In theory, as platforms grow, the slice of the pie available to fund managers via mandates increases, however Michael Clancy, general manager, investment management division at MLC, says assets on MLC’s platforms are widely distributed, with the exception of MasterKey. “MasterKey has had mandates in excess of $1 billion for many years now, and that has nothing to do with consolidation,” he says. “Those [funds managers] with a competitive edge will be able to command whatever price they want. But in every market there are benefits of acquiring services at a large scale. As platforms become larger they can negotiate an attractive fee, at least for the incremental dollar.” Insurance to be next battleground.

A possible by-product of consolidation, particularly where life companies like Aviva are brought into the mix, is the proliferation of risk insurance products on platforms. “Because more of this business is now transacted with a fair amount of involvement of life companies, we’ll probably see more products becoming available on the platforms. For example risk insurance, which does exist in a lot of these platforms but not to any great extent, could be pushed a lot harder,” Solomon says. “So we could see a lot more variety occurring, not just investment options but insurance options of various kinds.”

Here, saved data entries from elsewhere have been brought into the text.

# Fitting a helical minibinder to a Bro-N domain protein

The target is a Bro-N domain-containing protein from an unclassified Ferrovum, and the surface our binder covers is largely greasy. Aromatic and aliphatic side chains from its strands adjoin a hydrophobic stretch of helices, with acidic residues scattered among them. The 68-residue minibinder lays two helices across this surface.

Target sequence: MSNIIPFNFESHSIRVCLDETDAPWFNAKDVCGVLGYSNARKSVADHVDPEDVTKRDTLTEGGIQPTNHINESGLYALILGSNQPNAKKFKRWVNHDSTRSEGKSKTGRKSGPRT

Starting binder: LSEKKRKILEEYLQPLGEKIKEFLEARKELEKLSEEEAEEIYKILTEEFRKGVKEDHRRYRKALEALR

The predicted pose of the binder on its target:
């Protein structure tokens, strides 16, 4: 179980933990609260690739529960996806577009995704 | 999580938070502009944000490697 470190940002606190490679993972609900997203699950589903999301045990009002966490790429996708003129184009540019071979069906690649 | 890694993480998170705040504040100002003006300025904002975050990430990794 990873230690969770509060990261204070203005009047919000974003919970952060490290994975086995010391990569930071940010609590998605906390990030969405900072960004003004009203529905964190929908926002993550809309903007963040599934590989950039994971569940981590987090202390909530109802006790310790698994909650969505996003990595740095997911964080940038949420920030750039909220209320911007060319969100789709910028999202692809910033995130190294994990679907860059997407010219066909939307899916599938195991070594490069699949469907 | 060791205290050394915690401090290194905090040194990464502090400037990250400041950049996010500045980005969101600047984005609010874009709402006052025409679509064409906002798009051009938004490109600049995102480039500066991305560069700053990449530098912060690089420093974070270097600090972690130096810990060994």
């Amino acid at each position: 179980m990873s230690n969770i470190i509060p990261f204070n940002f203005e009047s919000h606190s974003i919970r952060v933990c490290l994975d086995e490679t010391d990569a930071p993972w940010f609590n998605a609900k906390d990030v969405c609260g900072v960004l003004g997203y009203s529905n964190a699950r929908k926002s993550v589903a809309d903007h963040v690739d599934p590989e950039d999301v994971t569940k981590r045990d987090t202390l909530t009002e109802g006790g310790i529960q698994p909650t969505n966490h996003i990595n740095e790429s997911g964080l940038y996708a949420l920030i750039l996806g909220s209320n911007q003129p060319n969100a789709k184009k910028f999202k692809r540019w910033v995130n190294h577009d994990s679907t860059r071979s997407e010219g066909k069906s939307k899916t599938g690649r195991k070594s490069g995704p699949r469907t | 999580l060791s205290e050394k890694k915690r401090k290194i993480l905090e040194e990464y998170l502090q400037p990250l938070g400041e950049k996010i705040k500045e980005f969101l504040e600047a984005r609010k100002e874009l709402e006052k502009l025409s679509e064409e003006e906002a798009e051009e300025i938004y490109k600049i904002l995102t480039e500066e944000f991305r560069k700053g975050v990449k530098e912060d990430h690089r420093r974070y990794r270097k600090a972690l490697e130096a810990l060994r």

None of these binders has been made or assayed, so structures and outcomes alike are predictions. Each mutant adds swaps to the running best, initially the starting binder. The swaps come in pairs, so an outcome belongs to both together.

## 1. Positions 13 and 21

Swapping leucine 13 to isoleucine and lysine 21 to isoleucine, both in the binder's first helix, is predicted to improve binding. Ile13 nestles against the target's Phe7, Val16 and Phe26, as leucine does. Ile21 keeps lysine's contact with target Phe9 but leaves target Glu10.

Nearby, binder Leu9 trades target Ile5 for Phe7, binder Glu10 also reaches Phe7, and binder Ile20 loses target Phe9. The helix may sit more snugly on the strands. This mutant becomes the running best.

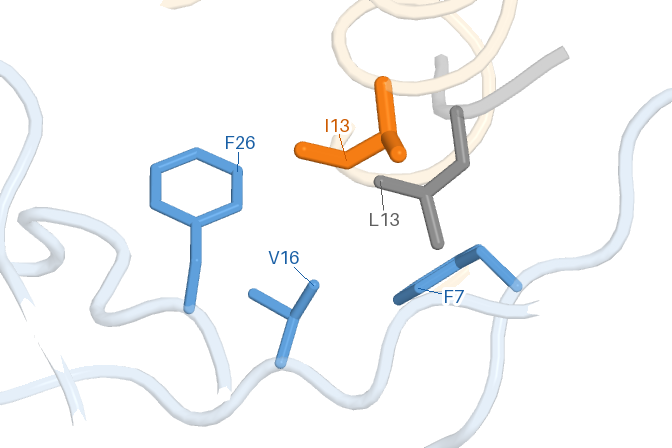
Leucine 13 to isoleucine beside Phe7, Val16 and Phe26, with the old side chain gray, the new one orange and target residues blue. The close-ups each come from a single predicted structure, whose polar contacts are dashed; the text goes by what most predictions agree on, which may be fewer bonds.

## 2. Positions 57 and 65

Solomon says industry funds, which in a sense are platforms as well, have “already got a march on the retail platforms” when it comes to insurance, with many having expanded and improved the type of products available and increased the amount of cover being offered. According to Plan for Life, industry funds’ group life in-force annual premiums totalled $923.13 million as at 30 June, 2008, up from $732.85 million the previous year and $579.88 million in 2006. In comparison, group life in-force annual premiums into platforms and master funds totalled $495.48 million (corporate) as at 30 June, 2008 and $626.58 million (personal), up from $478.43 million and $496.58 million respectively the previous year.